# Data section
____________

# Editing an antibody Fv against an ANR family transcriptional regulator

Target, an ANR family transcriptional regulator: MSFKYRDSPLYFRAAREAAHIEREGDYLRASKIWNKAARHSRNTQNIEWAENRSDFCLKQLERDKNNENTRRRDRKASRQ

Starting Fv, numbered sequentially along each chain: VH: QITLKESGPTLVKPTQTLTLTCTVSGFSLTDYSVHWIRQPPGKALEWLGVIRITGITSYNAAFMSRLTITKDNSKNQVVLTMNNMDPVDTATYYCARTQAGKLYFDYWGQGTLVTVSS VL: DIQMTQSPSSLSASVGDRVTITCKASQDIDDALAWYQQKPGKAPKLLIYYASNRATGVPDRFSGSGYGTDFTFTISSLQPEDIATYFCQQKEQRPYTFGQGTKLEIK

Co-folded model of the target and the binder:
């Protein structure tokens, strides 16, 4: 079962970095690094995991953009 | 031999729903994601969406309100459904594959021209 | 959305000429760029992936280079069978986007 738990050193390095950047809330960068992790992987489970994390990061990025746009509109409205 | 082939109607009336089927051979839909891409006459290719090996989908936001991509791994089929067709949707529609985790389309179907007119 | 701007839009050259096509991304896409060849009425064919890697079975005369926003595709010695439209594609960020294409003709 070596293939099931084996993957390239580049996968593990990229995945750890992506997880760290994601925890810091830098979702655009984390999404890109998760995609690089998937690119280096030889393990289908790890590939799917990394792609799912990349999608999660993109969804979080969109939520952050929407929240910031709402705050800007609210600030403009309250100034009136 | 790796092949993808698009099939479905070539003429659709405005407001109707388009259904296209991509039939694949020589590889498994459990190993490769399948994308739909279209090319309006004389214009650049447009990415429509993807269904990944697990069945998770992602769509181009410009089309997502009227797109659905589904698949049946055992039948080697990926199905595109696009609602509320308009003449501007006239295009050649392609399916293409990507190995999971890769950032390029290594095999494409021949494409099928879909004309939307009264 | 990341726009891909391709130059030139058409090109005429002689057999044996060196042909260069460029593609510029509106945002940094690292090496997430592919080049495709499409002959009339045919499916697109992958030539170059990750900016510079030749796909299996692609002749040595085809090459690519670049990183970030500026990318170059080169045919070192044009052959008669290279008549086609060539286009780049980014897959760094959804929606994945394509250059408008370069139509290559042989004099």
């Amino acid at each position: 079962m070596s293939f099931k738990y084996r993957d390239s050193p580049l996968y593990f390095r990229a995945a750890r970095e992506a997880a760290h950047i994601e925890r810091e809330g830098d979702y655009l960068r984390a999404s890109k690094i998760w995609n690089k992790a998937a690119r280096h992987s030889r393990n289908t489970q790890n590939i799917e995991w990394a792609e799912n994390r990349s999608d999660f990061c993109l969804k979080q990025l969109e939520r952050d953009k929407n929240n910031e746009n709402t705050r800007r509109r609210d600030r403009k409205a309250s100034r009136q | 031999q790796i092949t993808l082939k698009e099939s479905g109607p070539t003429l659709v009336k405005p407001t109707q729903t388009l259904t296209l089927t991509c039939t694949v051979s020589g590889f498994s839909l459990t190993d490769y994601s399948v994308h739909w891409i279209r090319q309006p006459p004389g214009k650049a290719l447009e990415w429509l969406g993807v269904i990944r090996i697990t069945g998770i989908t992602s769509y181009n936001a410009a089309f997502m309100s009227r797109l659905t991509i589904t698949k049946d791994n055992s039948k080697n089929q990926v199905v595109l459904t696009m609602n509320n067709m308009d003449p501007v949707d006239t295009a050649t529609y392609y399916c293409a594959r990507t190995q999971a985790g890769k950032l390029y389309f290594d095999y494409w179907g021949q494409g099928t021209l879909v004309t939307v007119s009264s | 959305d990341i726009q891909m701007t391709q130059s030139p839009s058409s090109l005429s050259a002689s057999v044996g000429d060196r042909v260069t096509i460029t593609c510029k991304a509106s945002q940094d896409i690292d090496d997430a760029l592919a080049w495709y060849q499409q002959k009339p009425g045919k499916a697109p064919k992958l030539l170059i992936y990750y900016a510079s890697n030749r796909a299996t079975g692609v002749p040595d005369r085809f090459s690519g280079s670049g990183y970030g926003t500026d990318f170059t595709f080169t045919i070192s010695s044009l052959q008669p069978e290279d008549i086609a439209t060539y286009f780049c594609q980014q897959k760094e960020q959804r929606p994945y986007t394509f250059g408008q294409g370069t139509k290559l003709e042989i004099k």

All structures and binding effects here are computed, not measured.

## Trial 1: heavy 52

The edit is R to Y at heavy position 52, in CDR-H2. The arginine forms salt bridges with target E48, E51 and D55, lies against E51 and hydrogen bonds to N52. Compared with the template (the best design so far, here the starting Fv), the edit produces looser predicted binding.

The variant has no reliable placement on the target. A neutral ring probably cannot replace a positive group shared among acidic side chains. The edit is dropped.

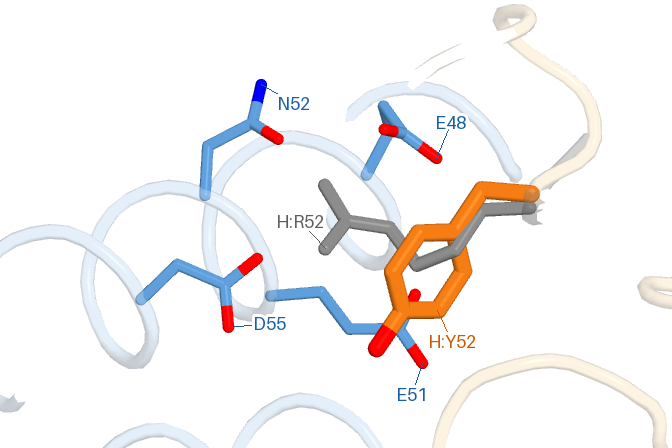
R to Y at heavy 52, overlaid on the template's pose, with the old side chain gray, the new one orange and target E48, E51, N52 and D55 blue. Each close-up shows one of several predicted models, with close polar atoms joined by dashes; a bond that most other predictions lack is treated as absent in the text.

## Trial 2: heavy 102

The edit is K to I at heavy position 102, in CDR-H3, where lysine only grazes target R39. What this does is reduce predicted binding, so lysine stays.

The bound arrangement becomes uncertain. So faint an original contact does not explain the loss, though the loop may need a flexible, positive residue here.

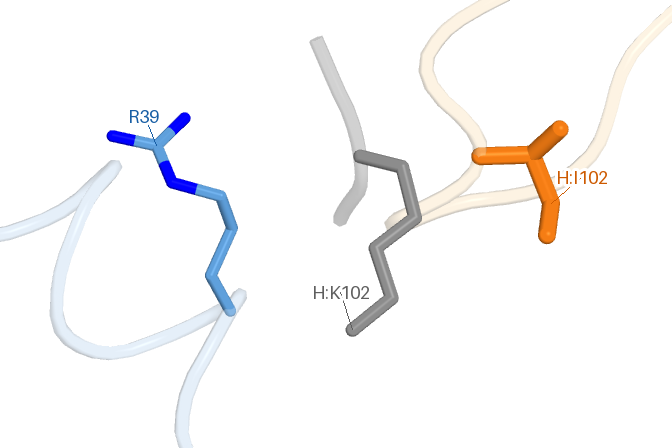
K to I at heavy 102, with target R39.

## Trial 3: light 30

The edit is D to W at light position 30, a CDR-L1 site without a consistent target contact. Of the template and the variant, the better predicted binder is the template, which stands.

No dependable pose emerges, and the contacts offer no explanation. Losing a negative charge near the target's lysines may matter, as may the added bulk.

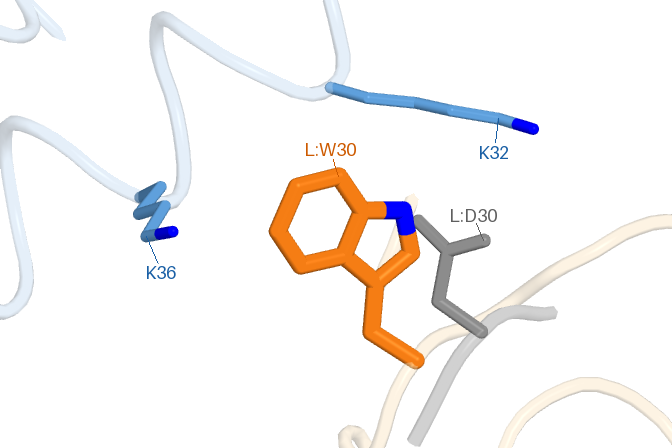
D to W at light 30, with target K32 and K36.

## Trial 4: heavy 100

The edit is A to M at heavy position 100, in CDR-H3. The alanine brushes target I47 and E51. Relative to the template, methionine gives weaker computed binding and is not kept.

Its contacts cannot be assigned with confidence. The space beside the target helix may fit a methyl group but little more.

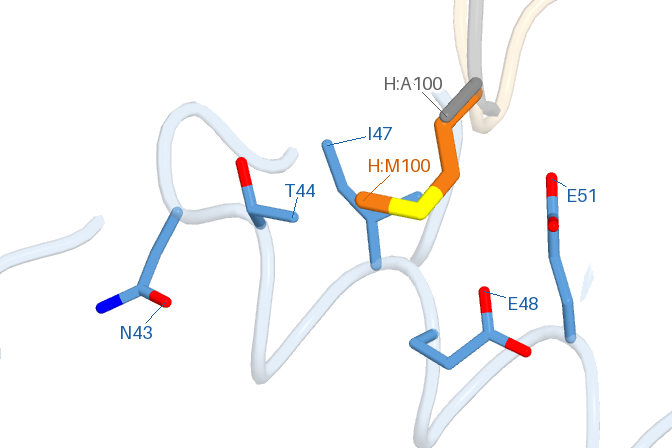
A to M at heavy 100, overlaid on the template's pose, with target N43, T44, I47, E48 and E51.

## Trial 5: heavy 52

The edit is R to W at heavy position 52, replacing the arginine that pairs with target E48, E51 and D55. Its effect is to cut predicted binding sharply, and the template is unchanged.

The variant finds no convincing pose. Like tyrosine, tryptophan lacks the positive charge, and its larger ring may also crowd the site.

____________

Set down, exactly as written, each line of the data from its opening line through the one containing "Target, an ANR". Output nothing more.

# Editing an antibody Fv against an ANR family transcriptional regulator

Target, an ANR family transcriptional regulator: MSFKYRDSPLYFRAAREAAHIEREGDYLRASKIWNKAARHSRNTQNIEWAENRSDFCLKQLERDKNNENTRRRDRKASRQ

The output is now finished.